Helle Ulrich

Function of ubiquitin and SUMO in the maintenance of genome stability

The main focus of our lab is to understand how a cell manages to replicate its genome in the presence of DNA-damaging agents. Unlike DNA repair systems that process lesions in double-stranded DNA, damage tolerance mechanisms operate on single-stranded DNA and enable the replication machinery to bypass sites of damage without actually removing the lesion. Although they contribute significantly to survival, the activity of damage bypass needs to be carefully controlled, as the process of replication past a lesion is often inherently inaccurate and may lead to unwanted, damage-induced mutations in the genome.

Our lab is studying the mechanisms and the regulation of DNA damage tolerance using a combination of genetics, molecular biology and biochemistry. We use primarily budding yeast as a genetically tractable model organism, but we have also initiated biochemically oriented projects using the Xenopus laevis egg extract system.

Central to the coordination of DNA replication with lesion bypass and repair is PCNA, the processivity clamp of replicative DNA polymerases and interaction platform for a wide range of other DNA-processing enzymes. The range of PCNA signaling is considerably diversified through posttranslational modifications of the clamp by ubiquitin and the ubiquitin-like modifier SUMO. Previous work by our lab ^1-5 and others has established that the monoubiquitylation of PCNA activates damage-tolerant polymerases, specialised enzymes that can accommodate damaged templates in their active sites and thus contribute to the mutagenic bypass of lesions.

In contrast, polyubiquitylation allows lesion bypass in an alternative, error-free manner that is mechanistically not well understood. Finally, we found that SUMO modification of PCNA acts as a safeguard mechanism during S phase and prevents unscheduled recombination events at the replication fork. Thus, both ubiquitin and SUMO affect not only the efficiency, but also to the accuracy of replication.

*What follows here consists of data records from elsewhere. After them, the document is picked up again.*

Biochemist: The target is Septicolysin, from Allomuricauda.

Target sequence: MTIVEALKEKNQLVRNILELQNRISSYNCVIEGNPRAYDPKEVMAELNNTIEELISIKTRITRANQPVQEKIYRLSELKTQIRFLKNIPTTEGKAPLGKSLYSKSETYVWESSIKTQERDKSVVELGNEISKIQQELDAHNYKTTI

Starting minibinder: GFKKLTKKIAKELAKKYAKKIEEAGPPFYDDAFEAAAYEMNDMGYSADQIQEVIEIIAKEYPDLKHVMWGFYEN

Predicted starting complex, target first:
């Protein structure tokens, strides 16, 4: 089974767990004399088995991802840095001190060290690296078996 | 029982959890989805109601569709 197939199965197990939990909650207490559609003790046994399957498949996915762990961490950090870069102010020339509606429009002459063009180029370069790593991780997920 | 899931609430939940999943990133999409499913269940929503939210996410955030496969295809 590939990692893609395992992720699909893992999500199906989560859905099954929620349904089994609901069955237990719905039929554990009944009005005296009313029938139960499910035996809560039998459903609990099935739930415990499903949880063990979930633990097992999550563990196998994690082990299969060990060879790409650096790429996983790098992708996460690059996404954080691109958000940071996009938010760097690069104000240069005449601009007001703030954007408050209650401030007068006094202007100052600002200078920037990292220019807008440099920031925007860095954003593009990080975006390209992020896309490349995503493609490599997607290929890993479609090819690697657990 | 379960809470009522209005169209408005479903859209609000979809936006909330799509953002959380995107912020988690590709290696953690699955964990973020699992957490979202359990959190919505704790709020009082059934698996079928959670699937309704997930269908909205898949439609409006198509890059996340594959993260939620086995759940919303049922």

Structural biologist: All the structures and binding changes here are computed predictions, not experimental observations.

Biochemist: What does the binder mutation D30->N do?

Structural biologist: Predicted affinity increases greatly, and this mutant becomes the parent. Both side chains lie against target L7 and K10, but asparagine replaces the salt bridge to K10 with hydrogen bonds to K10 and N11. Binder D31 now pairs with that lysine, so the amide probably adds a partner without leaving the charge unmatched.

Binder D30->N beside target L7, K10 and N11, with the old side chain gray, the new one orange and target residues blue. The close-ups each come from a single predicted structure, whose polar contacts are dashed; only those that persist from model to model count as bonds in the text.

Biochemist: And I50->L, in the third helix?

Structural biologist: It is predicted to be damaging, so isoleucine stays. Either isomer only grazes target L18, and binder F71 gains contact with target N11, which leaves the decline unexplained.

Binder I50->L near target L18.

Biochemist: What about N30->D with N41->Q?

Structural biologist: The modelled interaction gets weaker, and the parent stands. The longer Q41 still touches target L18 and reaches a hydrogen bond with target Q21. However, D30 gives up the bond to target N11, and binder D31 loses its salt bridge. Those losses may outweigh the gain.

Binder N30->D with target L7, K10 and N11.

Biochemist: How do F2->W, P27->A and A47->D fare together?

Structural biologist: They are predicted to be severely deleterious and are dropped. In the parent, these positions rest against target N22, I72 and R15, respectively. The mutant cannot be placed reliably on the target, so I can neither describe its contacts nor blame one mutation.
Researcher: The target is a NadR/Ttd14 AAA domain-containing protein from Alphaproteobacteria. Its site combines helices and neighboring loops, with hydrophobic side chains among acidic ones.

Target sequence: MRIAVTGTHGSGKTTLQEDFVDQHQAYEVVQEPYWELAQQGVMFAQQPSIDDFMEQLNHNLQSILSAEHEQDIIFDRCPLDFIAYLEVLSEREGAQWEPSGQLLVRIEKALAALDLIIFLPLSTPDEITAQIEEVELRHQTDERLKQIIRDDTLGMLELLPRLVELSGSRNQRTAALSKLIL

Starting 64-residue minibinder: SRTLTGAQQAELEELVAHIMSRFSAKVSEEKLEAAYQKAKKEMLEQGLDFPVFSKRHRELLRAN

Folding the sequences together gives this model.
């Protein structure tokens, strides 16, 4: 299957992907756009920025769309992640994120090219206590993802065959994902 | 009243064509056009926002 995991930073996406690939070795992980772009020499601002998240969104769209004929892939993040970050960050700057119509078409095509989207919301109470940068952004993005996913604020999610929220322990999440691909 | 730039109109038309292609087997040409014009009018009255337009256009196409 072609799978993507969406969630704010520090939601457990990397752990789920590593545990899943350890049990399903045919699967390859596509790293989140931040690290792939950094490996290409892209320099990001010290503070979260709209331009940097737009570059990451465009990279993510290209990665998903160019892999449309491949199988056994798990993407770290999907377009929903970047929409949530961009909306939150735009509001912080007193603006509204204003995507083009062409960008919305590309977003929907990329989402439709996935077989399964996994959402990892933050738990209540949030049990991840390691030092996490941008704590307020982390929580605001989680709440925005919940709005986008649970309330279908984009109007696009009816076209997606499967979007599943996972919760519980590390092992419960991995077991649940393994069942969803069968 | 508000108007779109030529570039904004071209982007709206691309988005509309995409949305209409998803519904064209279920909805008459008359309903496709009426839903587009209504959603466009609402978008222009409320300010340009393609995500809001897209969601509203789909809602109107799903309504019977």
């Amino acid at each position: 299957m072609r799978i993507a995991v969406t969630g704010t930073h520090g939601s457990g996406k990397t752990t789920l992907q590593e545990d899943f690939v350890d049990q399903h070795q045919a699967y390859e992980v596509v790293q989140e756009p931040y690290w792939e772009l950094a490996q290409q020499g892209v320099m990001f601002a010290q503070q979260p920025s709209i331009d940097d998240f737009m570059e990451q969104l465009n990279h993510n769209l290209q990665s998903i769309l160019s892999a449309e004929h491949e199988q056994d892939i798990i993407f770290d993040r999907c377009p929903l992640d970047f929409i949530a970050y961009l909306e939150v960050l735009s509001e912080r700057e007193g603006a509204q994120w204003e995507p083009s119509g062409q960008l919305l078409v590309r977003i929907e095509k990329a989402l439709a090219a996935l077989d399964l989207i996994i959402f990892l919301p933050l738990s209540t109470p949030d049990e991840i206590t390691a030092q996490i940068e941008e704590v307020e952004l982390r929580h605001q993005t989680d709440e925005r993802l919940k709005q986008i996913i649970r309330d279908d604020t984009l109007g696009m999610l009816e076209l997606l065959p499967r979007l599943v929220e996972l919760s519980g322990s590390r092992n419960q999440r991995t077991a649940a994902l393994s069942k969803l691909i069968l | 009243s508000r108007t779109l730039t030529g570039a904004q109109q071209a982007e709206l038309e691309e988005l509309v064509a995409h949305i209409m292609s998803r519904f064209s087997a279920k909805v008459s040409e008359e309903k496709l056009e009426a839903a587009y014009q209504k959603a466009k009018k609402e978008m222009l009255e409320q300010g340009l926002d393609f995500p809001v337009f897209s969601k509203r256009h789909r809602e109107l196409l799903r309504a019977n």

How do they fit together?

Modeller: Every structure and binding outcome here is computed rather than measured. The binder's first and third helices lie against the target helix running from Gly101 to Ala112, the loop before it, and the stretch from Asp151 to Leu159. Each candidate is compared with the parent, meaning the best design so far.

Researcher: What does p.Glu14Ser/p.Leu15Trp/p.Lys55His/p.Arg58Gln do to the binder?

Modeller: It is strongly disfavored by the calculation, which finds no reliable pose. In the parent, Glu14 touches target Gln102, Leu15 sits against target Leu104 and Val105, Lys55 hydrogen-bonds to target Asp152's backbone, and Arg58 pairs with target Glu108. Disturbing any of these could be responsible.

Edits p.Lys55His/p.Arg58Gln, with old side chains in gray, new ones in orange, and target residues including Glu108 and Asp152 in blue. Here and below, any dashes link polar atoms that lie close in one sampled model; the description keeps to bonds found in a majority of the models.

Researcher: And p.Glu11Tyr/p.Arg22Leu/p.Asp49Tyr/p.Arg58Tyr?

A range of projects addressing the function of ubiquitin and SUMO in the maintenance of genome stability is available to prospective PhD students. In a biochemical approach, the student would investigate the interactions of the relevant ubiquitin and SUMO conjugation enzymes with the components of the replication machinery and with DNA, with the aim of reconstituting the DNA damage bypass reaction in vitro. This approach is expected to give insight into how the relevant modifying enzymes are recruited to stalled replication forks and how the various different modifications of PCNA - monoubiquitination, polyubiquitination and SUMOylation - are coordinated and controlled.

As an alternative project, the relevance of ubiquitin and SUMO for DNA damage tolerance could be addressed in vivo, using technology such as chromatin immunoprecipitation and DNA fiber analysis for determining the association of relevant proteins with DNA and measuring the consequences of replication stress or DNA damage on replication fork movement.

Finally, our lab has identified a number of new SUMO and ubiquitin targets and/or effector proteins relevant to DNA replication, repair and chromosome segregation in yeast and Xenopus laevis, which provide a variety of new project options for investigating how the two posttranslational protein modifications contribute to genome maintenance.

References

1. Stelter P and Ulrich HD. Control of spontaneous and damage-induced mutagenesis by SUMO and ubiquitin conjugation. Nature 2003; 425: 188-191.
2. Ulrich HD. Trends Cell Biol 2005; 15: 525-532.
3. Papouli E, Chen S, Davies AA, Huttner D, Krejci L, Sung P and Ulrich HD. Mutual interactions between the SUMO and ubiquitin systems: a plea of no contest. Mol Cell 2005; 19: 123-133.
4. Sarkar S, Davies AA, Ulrich HD and McHugh PJ. DNA interstrand crosslink repair during G1 involves nucleotide excision repair and DNA polymerase zeta. EMBO J 2006; 25: 1285-1294.
5. Guo C, Sonoda E, Tang TS, Parker JL, Bielen AB, Takeda S, Ulrich HD and Friedberg EC. REV1 protein interacts with PCNA: significance of the REV1 BRCT domain in vitro and in vivo. Mol Cell 2006; 23: 265-271.